Старик словно бы почувствовал затаенные мысли Яшки о своем геройстве: об этом говорит весь поселок, и Яшка это знал.

– Наверное, думаешь, что герой ты? – насупился Алешин, перебивая себя. – Герой-то ты герой, а только подумай, почему такой стал? Разве стал бы ты так буржуйское добро защищать? Ни боже мой! Силы у тебя, парень, потому столько оказалось, что завод теперь наш, а не буржуйский. Ты, может, и не понимаешь, а обязательно про это думай. Вот откуда сила у тебя взялась. Понял?..

Последние слова он почти выкрикнул, почему-то пригрозив Яшке кулаком, и тот, не выдержав, рассмеялся, с болью растягивая губы.

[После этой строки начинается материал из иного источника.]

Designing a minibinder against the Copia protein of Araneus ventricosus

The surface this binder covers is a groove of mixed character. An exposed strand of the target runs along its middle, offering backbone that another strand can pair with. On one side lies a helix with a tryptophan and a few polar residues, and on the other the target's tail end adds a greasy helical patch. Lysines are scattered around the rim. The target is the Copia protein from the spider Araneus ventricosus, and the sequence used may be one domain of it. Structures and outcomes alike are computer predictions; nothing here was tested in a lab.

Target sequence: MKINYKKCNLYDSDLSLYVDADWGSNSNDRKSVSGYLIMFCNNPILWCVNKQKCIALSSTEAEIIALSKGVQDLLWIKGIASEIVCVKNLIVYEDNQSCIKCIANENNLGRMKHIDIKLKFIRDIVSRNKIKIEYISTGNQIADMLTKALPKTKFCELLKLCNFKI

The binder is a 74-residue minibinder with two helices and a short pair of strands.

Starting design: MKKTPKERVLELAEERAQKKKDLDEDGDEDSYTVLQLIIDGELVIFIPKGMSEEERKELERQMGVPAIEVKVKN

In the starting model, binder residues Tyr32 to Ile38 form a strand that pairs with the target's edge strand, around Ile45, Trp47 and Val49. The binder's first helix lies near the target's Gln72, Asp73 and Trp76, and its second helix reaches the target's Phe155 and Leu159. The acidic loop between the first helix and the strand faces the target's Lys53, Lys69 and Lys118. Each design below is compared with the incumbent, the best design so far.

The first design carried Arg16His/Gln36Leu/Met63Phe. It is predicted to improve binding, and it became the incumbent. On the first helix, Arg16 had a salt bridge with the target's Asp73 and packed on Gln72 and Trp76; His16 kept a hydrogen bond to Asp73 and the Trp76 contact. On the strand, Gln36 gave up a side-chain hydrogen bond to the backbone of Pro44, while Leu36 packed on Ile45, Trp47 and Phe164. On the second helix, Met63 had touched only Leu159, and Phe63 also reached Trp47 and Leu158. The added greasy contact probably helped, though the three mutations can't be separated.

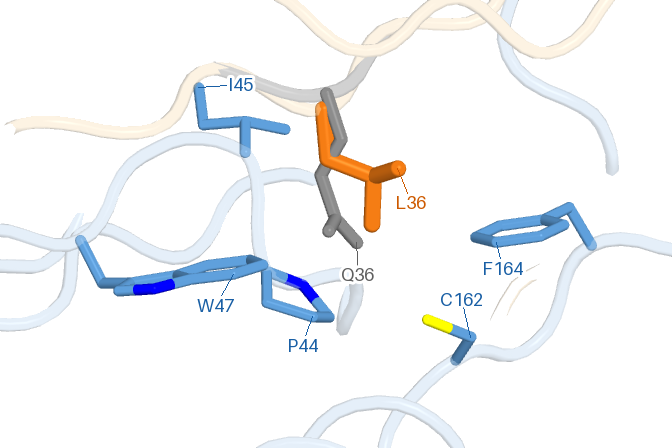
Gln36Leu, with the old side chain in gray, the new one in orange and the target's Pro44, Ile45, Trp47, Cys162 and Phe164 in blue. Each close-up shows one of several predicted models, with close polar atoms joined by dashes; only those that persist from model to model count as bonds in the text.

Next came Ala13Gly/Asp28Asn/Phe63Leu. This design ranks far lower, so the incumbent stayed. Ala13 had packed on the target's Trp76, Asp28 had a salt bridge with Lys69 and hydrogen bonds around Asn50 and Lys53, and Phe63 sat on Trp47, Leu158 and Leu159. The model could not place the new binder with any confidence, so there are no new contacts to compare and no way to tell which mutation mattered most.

– И хорошо, что понял, – уже примирительно закончил Алешин. – Клавка у тебя бывает? Чего краснеешь? Знаю, что нравитесь друг другу. Верно я говорю? Подрастешь – сам внучку за тебя сватать буду. Согласен?

Яшка стыдливо молчал, не зная, что ответить. Алешин добродушно хлопнул его по здоровой руке.

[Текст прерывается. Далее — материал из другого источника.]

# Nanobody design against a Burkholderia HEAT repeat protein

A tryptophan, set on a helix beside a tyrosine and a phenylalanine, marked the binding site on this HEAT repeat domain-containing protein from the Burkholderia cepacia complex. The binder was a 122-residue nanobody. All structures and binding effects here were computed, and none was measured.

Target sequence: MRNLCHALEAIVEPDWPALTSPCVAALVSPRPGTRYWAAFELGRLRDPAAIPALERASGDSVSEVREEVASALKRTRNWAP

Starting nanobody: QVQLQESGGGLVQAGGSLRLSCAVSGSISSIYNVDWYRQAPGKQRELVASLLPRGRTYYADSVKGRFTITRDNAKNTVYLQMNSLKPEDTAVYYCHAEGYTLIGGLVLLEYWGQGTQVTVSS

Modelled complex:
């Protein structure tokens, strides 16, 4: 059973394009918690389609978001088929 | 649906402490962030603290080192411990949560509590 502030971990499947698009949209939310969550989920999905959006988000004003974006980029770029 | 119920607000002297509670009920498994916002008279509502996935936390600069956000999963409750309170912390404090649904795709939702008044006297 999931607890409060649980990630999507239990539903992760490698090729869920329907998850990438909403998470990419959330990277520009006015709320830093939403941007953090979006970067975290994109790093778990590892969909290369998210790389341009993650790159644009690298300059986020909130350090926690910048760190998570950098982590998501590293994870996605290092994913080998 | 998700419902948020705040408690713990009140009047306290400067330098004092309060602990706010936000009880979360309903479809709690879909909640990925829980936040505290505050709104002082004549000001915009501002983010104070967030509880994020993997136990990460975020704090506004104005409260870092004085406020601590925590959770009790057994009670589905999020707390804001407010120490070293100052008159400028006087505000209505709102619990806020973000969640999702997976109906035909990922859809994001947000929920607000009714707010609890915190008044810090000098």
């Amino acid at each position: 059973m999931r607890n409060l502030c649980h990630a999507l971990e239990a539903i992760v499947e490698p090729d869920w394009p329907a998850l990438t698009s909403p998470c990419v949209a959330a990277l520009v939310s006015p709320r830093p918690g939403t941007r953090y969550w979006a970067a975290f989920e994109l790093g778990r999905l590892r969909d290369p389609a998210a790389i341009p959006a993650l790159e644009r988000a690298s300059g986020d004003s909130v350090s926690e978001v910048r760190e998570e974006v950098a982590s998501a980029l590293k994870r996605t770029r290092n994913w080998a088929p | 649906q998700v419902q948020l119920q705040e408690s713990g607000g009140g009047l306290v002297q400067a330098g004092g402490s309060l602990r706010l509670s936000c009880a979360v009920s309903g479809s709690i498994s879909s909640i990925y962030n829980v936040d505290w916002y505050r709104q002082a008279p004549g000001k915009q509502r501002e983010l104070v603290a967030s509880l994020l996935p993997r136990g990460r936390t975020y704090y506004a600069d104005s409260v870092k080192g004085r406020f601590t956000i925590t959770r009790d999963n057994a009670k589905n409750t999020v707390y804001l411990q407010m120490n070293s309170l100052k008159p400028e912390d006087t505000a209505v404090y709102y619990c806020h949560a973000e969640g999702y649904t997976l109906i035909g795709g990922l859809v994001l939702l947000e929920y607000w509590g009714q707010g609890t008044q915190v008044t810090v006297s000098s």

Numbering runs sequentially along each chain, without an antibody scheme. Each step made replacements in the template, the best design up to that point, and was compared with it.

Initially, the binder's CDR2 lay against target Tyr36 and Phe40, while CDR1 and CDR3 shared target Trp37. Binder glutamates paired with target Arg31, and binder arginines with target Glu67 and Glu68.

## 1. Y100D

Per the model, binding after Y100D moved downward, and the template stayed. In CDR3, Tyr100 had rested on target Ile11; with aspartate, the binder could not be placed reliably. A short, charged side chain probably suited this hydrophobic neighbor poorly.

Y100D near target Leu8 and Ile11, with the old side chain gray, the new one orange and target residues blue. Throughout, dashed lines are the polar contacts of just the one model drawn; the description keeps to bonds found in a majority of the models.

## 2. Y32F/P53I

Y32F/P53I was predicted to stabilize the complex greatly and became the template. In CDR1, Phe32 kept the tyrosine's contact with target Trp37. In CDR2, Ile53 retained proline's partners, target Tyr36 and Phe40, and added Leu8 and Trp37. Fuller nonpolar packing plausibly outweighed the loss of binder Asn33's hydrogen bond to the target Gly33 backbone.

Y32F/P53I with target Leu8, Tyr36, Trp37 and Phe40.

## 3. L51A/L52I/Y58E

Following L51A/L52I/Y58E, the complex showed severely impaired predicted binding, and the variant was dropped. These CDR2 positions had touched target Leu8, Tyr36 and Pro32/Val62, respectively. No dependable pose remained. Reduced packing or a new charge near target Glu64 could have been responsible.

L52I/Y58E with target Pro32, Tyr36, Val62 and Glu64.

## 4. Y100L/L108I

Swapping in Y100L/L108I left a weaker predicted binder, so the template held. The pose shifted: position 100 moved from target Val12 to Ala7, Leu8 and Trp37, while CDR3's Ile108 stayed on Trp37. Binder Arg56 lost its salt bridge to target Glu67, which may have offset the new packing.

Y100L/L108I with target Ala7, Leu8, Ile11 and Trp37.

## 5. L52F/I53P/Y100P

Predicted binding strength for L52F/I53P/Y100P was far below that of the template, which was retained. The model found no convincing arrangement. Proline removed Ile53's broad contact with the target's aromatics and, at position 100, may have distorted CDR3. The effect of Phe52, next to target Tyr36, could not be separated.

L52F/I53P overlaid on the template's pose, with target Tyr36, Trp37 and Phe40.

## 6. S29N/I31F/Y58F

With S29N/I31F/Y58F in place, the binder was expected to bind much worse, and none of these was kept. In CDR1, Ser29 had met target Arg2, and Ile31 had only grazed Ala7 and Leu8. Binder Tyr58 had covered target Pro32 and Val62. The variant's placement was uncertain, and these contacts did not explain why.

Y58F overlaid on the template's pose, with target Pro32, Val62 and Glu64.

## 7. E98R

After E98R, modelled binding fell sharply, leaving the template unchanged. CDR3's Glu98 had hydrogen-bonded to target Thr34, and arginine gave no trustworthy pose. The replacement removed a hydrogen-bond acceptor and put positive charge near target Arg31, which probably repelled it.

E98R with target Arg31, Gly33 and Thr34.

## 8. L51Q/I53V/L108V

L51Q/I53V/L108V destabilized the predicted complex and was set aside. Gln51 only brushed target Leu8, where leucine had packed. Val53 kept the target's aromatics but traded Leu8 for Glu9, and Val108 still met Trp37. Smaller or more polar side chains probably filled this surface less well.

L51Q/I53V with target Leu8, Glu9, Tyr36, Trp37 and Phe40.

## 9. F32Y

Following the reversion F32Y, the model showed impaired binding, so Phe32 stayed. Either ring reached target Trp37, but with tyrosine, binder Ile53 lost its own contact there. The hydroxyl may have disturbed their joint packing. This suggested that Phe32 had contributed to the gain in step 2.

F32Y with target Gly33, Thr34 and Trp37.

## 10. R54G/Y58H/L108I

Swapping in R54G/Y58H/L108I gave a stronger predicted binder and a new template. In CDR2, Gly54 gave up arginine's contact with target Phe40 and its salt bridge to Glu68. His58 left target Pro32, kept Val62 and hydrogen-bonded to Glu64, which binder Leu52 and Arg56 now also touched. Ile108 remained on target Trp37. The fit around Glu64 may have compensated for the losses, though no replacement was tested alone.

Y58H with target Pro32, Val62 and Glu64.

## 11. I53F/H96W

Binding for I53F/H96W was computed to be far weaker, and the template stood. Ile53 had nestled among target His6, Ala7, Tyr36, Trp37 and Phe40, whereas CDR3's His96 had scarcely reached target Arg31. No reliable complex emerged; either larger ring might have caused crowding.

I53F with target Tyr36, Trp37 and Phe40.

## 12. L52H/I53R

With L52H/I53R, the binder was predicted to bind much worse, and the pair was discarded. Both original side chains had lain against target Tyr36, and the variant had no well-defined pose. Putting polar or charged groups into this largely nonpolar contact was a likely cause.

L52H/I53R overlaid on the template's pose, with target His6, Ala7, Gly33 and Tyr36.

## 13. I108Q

– Ладно, не буду больше. Лежи, поправляйся.

Тит Титович ушел. Яшка лежал, закрыв глаза, и чувствовал, как что-то огромное, светлое, радостное поднимается в нем. Хотелось вскочить с этой кровати, выбежать на улицу, помчаться туда, к заводским корпусам. Он не понимал, что с ним происходит… Радость переполнила его. С трудом повернув голову к окну, он заплакал.

За несколько дней до выписки к Яшке зашел мастер, дядя Ваня Мелентьев, и знакомый слесарь из цеха.

– Как, Яша, поправился? – спросил мастер.

– Давно поправился, дядя Ваня, да вот врачи не выпускают. Все полежи да полежи. А мне надоело, – ответил Яшка.

– О чем соскучился-то? По работе или по чему?

– И по работе и по всему. Надоело мне. От меня так больницей пахнет, что и не отмоешь.

– Вот насчет работы мы к тебе и пришли… Давай, Сидор, вынимай акт, который мы сочинили.

Мелентьев, далеко отставляя от себя бумагу, прочитал акт, по которому Яшка, учитывая его старание, полученные знания и навыки по слесарному ремеслу, переводился из учеников в подручные слесаря по четвертому разряду.

– Рад? – спросил Мелентьев.

– Очень рад. Уж если я, дядя Ваня, чего и не знаю, так я спрошу. Поможете ведь?

– Как, Сидор, поможем?

– Поможем, – ответил, улыбаясь, слесарь.

– Завтра же я выпишусь, – заторопился Яшка. – Работать надо… И в кружке без меня, поди, все прахом пошло.

Яшка пролежал в больнице два месяца. Рука и правый бок у него зажили совершенно, но в голове стоял шум; она еще долго гудела. Но молодой организм все-таки переборол тяжелое ранение. В эти дни Яшка понял, что детство, каким бы оно ни было, кончилось.

И как-то широко стало видно вокруг, какое-то новое, еще необъяснимое чувство овладело им, когда он, пошатываясь, вошел в полутемный, прокопченный цех и увидел улыбающихся людей, которые кивали ему, что-то говорили – очевидно, хорошее, но что – он из-за шума не слышал.